The Helmholtz free energy is useful for systems with constant volume. This is because when we hold volume constant, the negative of the change in Helmholtz free energy during the process is the maximum amount of work that the system can perform.
Also, at constant temperature the Helmholtz free energy is minimised at equilibrium. This is factually defined as,
F = U-TS
where,
F = Helmholtz free energy; (sometimes denoted as A)
U = internal energy of the system
T = absolute temperature of the surroundings
S = entropy of the system.
Now,
Starting with laws of thermodynamics,
$dU=\partial Q+\partial W,F=U-TS$ and $\partial Q\le TdS$
where,
$\partial W$ = work done by external forces on the system
$\partial Q$ = heat transferred from the environment to the system
Thus, for any process we have,
$d\left( F+TS \right)=dF+TdS+SdT\le TdS+\partial W$
1. If the process is reversible-
$dF+SdT\le \partial W$
2. If process is irreversible; such that the external work done is zero and also the process is isothermal-
$dF\le 0$
And most of the processes are irreversible in nature.

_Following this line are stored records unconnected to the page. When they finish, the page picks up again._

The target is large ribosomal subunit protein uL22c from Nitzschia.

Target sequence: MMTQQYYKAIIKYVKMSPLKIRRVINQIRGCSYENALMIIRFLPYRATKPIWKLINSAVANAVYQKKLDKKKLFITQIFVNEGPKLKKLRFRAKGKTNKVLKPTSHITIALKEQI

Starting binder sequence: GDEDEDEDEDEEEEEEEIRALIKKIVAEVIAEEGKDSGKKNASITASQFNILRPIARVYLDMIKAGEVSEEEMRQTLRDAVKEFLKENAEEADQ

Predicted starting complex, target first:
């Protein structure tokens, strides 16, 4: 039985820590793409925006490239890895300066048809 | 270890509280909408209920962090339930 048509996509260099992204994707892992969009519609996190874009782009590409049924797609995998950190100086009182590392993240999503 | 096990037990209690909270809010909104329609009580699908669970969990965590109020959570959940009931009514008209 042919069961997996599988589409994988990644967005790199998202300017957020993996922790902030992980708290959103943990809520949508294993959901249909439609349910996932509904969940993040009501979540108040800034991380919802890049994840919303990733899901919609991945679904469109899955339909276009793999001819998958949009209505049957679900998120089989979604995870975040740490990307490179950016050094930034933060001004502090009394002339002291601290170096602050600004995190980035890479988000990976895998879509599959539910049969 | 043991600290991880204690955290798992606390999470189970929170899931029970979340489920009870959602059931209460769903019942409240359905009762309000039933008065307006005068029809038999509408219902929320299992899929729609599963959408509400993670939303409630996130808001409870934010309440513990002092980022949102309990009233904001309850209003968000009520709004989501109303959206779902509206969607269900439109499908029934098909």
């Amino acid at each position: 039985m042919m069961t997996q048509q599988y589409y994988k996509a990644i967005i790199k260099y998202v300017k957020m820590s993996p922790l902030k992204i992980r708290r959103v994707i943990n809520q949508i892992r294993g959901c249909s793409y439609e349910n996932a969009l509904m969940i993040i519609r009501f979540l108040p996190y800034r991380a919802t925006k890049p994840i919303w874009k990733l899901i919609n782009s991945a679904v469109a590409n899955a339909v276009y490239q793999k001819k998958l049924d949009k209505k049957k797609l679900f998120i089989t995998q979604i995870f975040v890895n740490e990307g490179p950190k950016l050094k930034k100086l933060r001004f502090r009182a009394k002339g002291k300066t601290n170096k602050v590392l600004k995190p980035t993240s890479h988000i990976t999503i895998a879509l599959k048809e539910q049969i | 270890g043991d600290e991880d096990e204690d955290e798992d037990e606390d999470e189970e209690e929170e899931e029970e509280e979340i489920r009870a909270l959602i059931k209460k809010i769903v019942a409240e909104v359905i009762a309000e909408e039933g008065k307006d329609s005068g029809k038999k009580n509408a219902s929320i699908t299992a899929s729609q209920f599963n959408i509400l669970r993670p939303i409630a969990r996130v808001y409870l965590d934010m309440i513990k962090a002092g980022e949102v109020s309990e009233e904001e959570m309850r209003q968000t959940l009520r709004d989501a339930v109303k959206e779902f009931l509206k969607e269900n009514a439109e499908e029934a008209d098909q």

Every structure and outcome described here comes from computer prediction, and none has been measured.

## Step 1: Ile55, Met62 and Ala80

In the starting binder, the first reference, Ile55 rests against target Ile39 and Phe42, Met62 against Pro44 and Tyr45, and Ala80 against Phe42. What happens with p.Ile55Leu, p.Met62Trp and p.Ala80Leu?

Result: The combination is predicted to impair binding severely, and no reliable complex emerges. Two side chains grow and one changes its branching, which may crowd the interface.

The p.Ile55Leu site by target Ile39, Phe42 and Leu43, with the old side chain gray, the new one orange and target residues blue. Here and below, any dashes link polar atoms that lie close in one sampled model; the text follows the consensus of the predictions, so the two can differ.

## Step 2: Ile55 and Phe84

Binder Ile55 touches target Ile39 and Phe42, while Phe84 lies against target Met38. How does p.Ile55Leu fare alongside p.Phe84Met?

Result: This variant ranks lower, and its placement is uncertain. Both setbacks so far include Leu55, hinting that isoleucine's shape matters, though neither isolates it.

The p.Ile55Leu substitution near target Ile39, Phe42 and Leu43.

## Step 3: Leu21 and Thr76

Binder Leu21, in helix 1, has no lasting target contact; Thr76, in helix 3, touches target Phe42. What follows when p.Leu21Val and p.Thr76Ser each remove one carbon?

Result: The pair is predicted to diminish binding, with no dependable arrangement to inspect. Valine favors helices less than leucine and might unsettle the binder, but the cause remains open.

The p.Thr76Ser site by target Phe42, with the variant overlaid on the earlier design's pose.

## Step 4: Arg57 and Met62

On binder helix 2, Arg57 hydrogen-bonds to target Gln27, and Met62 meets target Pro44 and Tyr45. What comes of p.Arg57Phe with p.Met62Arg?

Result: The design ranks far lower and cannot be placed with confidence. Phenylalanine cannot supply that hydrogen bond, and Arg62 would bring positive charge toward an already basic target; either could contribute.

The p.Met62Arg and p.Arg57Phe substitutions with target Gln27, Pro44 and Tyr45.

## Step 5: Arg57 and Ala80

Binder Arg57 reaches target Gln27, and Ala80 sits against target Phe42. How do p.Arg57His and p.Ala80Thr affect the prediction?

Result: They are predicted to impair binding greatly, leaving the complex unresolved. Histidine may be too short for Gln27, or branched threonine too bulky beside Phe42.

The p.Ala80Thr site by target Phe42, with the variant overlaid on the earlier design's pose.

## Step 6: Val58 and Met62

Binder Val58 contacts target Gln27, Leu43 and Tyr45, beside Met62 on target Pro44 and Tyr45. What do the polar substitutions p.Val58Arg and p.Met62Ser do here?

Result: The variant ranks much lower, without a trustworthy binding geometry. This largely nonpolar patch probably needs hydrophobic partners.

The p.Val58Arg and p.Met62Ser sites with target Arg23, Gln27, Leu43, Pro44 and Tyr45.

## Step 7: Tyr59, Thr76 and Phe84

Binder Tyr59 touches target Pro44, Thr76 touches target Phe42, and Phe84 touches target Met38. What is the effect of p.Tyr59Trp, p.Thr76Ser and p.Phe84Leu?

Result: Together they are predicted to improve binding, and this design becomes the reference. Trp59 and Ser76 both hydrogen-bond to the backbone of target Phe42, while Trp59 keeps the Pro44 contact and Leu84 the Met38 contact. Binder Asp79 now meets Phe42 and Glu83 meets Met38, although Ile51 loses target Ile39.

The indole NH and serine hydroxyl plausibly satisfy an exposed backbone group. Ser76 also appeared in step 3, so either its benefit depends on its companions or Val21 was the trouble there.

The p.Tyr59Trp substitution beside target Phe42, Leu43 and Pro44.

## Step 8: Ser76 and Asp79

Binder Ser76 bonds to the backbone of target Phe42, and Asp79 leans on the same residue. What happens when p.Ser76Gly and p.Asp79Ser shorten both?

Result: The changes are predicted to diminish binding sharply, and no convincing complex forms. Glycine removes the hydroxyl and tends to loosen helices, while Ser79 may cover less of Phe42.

As we can see, the change in Helmholtz free energy is going less than zero at equilibrium when we consider the concept of constant temperature.
Thus, at equilibrium the change in Helmholtz free energy is less than zero.

Therefore, option (B) is correct.

Note:
Do note that in contrast to Helmholtz free energy, Gibbs free energy (free enthalpy) is commonly used as a measure of thermodynamic potential when it’s concerned with constant pressure and temperature.